• Exercise directions
Repeat the entire listing exactly. Omit all pictures.

------------------------------

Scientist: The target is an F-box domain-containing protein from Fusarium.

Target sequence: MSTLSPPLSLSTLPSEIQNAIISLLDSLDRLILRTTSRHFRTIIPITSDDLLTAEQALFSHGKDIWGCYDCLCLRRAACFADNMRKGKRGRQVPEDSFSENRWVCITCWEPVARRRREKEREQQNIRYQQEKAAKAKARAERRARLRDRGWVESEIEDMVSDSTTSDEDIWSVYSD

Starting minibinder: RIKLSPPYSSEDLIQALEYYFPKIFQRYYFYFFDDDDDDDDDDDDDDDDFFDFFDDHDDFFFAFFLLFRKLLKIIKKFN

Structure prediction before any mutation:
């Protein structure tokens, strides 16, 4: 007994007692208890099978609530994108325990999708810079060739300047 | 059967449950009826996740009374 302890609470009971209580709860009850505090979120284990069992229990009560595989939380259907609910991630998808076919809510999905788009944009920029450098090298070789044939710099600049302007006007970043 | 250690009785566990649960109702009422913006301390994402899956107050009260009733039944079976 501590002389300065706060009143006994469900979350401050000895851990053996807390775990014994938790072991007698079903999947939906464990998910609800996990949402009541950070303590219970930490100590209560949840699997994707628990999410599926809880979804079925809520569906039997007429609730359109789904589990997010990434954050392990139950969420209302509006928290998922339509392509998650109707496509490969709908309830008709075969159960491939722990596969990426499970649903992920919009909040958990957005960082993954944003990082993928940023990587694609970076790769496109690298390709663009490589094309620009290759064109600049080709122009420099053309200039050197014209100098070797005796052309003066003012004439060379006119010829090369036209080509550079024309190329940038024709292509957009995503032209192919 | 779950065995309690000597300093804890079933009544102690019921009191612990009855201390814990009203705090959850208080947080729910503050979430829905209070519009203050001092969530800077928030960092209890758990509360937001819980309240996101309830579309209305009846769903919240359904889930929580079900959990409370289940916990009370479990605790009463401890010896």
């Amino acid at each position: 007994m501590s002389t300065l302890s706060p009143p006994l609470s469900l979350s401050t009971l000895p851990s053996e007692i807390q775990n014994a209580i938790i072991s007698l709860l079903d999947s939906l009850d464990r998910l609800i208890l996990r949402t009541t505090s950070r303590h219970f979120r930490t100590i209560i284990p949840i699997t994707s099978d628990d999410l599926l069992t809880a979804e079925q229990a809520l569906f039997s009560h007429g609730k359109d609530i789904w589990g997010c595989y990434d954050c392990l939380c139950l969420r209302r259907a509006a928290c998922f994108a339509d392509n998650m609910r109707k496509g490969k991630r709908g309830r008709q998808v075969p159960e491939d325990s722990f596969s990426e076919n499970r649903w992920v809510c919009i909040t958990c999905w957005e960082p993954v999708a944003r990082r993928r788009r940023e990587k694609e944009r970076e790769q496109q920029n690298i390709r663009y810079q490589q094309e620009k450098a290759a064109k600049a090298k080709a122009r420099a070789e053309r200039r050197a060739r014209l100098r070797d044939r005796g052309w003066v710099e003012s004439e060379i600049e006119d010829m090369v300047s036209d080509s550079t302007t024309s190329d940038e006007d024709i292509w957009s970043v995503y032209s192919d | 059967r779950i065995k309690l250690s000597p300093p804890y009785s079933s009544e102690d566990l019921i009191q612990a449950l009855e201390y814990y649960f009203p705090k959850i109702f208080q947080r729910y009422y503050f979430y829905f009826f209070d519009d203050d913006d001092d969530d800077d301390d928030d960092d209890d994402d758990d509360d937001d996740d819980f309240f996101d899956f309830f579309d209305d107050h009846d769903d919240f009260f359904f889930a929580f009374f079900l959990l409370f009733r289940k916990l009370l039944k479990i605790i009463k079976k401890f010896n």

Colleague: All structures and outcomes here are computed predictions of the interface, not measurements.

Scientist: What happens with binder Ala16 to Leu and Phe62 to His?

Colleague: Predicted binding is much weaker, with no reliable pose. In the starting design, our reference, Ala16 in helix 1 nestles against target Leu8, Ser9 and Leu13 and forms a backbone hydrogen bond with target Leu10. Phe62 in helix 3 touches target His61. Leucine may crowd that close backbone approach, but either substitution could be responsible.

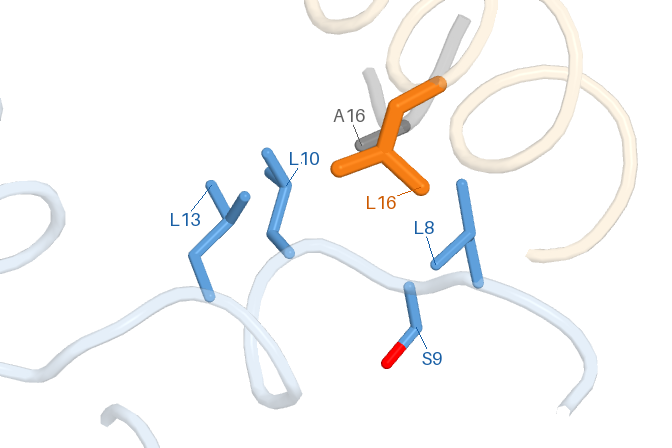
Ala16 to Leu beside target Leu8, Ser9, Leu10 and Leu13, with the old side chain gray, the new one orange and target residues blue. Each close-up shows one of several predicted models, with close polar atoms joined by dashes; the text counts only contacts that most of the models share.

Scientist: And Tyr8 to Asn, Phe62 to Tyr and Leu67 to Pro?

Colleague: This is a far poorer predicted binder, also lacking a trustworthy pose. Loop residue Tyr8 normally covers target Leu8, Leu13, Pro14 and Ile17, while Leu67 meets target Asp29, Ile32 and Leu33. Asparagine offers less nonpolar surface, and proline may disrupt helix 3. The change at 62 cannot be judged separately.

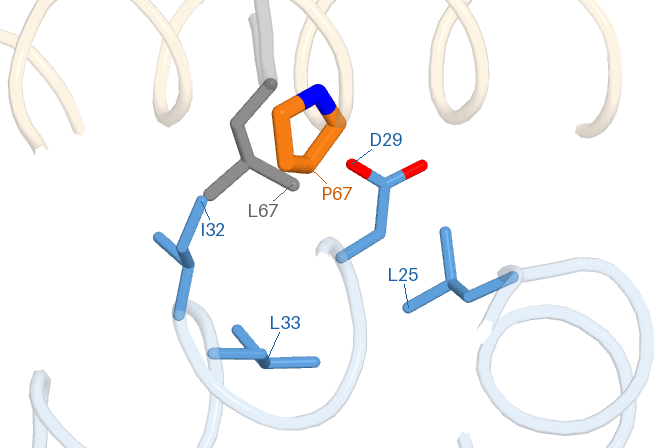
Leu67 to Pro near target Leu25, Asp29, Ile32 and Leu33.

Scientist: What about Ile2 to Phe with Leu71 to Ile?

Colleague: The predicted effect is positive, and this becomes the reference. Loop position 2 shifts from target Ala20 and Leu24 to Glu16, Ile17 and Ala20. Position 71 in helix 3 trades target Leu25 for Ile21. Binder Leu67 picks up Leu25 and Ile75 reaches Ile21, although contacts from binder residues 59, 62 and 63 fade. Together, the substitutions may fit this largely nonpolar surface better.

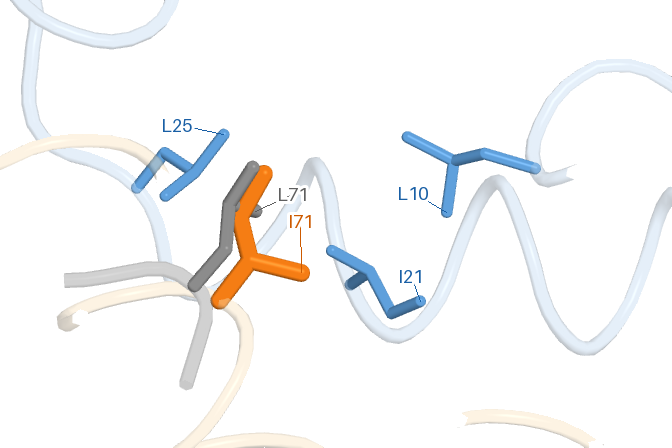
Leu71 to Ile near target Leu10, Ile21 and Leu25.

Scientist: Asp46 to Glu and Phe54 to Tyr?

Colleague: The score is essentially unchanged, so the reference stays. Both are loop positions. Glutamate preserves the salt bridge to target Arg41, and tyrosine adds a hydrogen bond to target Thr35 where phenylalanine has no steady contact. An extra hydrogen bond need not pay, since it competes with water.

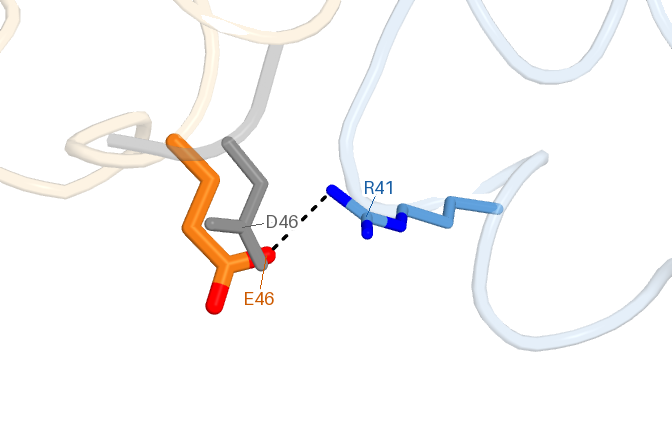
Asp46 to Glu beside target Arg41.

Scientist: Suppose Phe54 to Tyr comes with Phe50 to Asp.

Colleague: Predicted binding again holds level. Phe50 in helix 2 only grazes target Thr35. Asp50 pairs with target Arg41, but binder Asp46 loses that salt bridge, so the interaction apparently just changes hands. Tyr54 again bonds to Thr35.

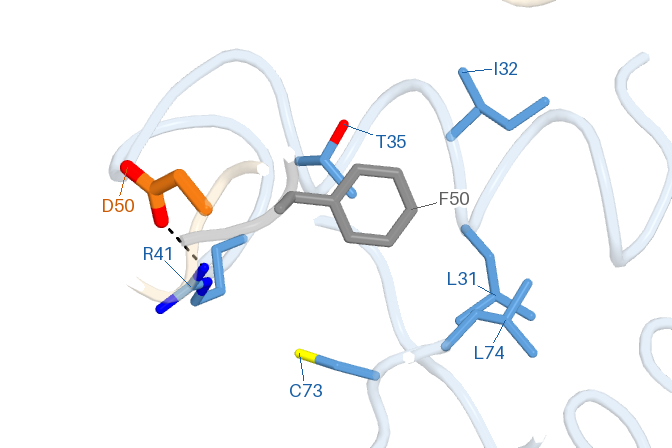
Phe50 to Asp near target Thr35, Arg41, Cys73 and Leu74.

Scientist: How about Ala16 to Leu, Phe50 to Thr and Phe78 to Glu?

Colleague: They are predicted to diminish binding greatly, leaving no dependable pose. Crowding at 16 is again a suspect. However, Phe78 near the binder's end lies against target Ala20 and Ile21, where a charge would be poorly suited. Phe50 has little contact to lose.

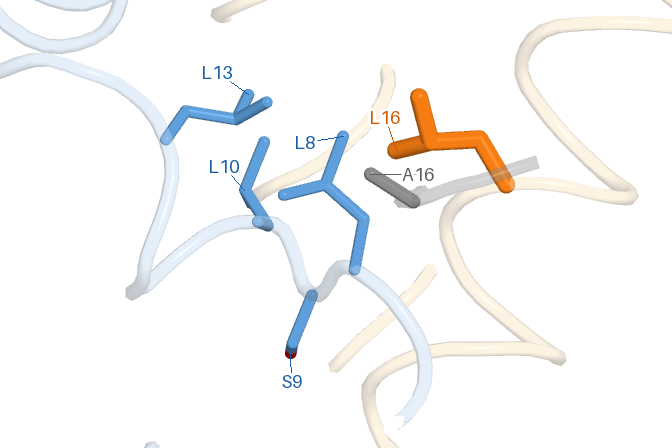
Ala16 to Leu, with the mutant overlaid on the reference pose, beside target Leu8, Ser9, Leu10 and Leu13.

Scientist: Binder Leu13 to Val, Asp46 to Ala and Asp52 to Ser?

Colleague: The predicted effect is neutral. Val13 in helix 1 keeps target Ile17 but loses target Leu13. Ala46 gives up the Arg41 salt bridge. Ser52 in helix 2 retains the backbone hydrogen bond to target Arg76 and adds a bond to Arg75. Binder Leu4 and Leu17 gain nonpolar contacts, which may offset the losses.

------------------------------

• Result of this task
Scientist: The target is an F-box domain-containing protein from Fusarium.

Target sequence: MSTLSPPLSLSTLPSEIQNAIISLLDSLDRLILRTTSRHFRTIIPITSDDLLTAEQALFSHGKDIWGCYDCLCLRRAACFADNMRKGKRGRQVPEDSFSENRWVCITCWEPVARRRREKEREQQNIRYQQEKAAKAKARAERRARLRDRGWVESEIEDMVSDSTTSDEDIWSVYSD

Starting minibinder: RIKLSPPYSSEDLIQALEYYFPKIFQRYYFYFFDDDDDDDDDDDDDDDDFFDFFDDHDDFFFAFFLLFRKLLKIIKKFN

Structure prediction before any mutation:
């Protein structure tokens, strides 16, 4: 007994007692208890099978609530994108325990999708810079060739300047 | 059967449950009826996740009374 302890609470009971209580709860009850505090979120284990069992229990009560595989939380259907609910991630998808076919809510999905788009944009920029450098090298070789044939710099600049302007006007970043 | 250690009785566990649960109702009422913006301390994402899956107050009260009733039944079976 501590002389300065706060009143006994469900979350401050000895851990053996807390775990014994938790072991007698079903999947939906464990998910609800996990949402009541950070303590219970930490100590209560949840699997994707628990999410599926809880979804079925809520569906039997007429609730359109789904589990997010990434954050392990139950969420209302509006928290998922339509392509998650109707496509490969709908309830008709075969159960491939722990596969990426499970649903992920919009909040958990957005960082993954944003990082993928940023990587694609970076790769496109690298390709663009490589094309620009290759064109600049080709122009420099053309200039050197014209100098070797005796052309003066003012004439060379006119010829090369036209080509550079024309190329940038024709292509957009995503032209192919 | 779950065995309690000597300093804890079933009544102690019921009191612990009855201390814990009203705090959850208080947080729910503050979430829905209070519009203050001092969530800077928030960092209890758990509360937001819980309240996101309830579309209305009846769903919240359904889930929580079900959990409370289940916990009370479990605790009463401890010896």
């Amino acid at each position: 007994m501590s002389t300065l302890s706060p009143p006994l609470s469900l979350s401050t009971l000895p851990s053996e007692i807390q775990n014994a209580i938790i072991s007698l709860l079903d999947s939906l009850d464990r998910l609800i208890l996990r949402t009541t505090s950070r303590h219970f979120r930490t100590i209560i284990p949840i699997t994707s099978d628990d999410l599926l069992t809880a979804e079925q229990a809520l569906f039997s009560h007429g609730k359109d609530i789904w589990g997010c595989y990434d954050c392990l939380c139950l969420r209302r259907a509006a928290c998922f994108a339509d392509n998650m609910r109707k496509g490969k991630r709908g309830r008709q998808v075969p159960e491939d325990s722990f596969s990426e076919n499970r649903w992920v809510c919009i909040t958990c999905w957005e960082p993954v999708a944003r990082r993928r788009r940023e990587k694609e944009r970076e790769q496109q920029n690298i390709r663009y810079q490589q094309e620009k450098a290759a064109k600049a090298k080709a122009r420099a070789e053309r200039r050197a060739r014209l100098r070797d044939r005796g052309w003066v710099e003012s004439e060379i600049e006119d010829m090369v300047s036209d080509s550079t302007t024309s190329d940038e006007d024709i292509w957009s970043v995503y032209s192919d | 059967r779950i065995k309690l250690s000597p300093p804890y009785s079933s009544e102690d566990l019921i009191q612990a449950l009855e201390y814990y649960f009203p705090k959850i109702f208080q947080r729910y009422y503050f979430y829905f009826f209070d519009d203050d913006d001092d969530d800077d301390d928030d960092d209890d994402d758990d509360d937001d996740d819980f309240f996101d899956f309830f579309d209305d107050h009846d769903d919240f009260f359904f889930a929580f009374f079900l959990l409370f009733r289940k916990l009370l039944k479990i605790i009463k079976k401890f010896n």

Colleague: All structures and outcomes here are computed predictions of the interface, not measurements.

Scientist: What happens with binder Ala16 to Leu and Phe62 to His?

Colleague: Predicted binding is much weaker, with no reliable pose. In the starting design, our reference, Ala16 in helix 1 nestles against target Leu8, Ser9 and Leu13 and forms a backbone hydrogen bond with target Leu10. Phe62 in helix 3 touches target His61. Leucine may crowd that close backbone approach, but either substitution could be responsible.

Ala16 to Leu beside target Leu8, Ser9, Leu10 and Leu13, with the old side chain gray, the new one orange and target residues blue. Each close-up shows one of several predicted models, with close polar atoms joined by dashes; the text counts only contacts that most of the models share.

Scientist: And Tyr8 to Asn, Phe62 to Tyr and Leu67 to Pro?

Colleague: This is a far poorer predicted binder, also lacking a trustworthy pose. Loop residue Tyr8 normally covers target Leu8, Leu13, Pro14 and Ile17, while Leu67 meets target Asp29, Ile32 and Leu33. Asparagine offers less nonpolar surface, and proline may disrupt helix 3. The change at 62 cannot be judged separately.

Leu67 to Pro near target Leu25, Asp29, Ile32 and Leu33.

Scientist: What about Ile2 to Phe with Leu71 to Ile?

Colleague: The predicted effect is positive, and this becomes the reference. Loop position 2 shifts from target Ala20 and Leu24 to Glu16, Ile17 and Ala20. Position 71 in helix 3 trades target Leu25 for Ile21. Binder Leu67 picks up Leu25 and Ile75 reaches Ile21, although contacts from binder residues 59, 62 and 63 fade. Together, the substitutions may fit this largely nonpolar surface better.

Leu71 to Ile near target Leu10, Ile21 and Leu25.

Scientist: Asp46 to Glu and Phe54 to Tyr?

Colleague: The score is essentially unchanged, so the reference stays. Both are loop positions. Glutamate preserves the salt bridge to target Arg41, and tyrosine adds a hydrogen bond to target Thr35 where phenylalanine has no steady contact. An extra hydrogen bond need not pay, since it competes with water.

Asp46 to Glu beside target Arg41.

Scientist: Suppose Phe54 to Tyr comes with Phe50 to Asp.

Colleague: Predicted binding again holds level. Phe50 in helix 2 only grazes target Thr35. Asp50 pairs with target Arg41, but binder Asp46 loses that salt bridge, so the interaction apparently just changes hands. Tyr54 again bonds to Thr35.

Phe50 to Asp near target Thr35, Arg41, Cys73 and Leu74.

Scientist: How about Ala16 to Leu, Phe50 to Thr and Phe78 to Glu?

Colleague: They are predicted to diminish binding greatly, leaving no dependable pose. Crowding at 16 is again a suspect. However, Phe78 near the binder's end lies against target Ala20 and Ile21, where a charge would be poorly suited. Phe50 has little contact to lose.

Ala16 to Leu, with the mutant overlaid on the reference pose, beside target Leu8, Ser9, Leu10 and Leu13.

Scientist: Binder Leu13 to Val, Asp46 to Ala and Asp52 to Ser?

Colleague: The predicted effect is neutral. Val13 in helix 1 keeps target Ile17 but loses target Leu13. Ala46 gives up the Arg41 salt bridge. Ser52 in helix 2 retains the backbone hydrogen bond to target Arg76 and adds a bond to Arg75. Binder Leu4 and Leu17 gain nonpolar contacts, which may offset the losses.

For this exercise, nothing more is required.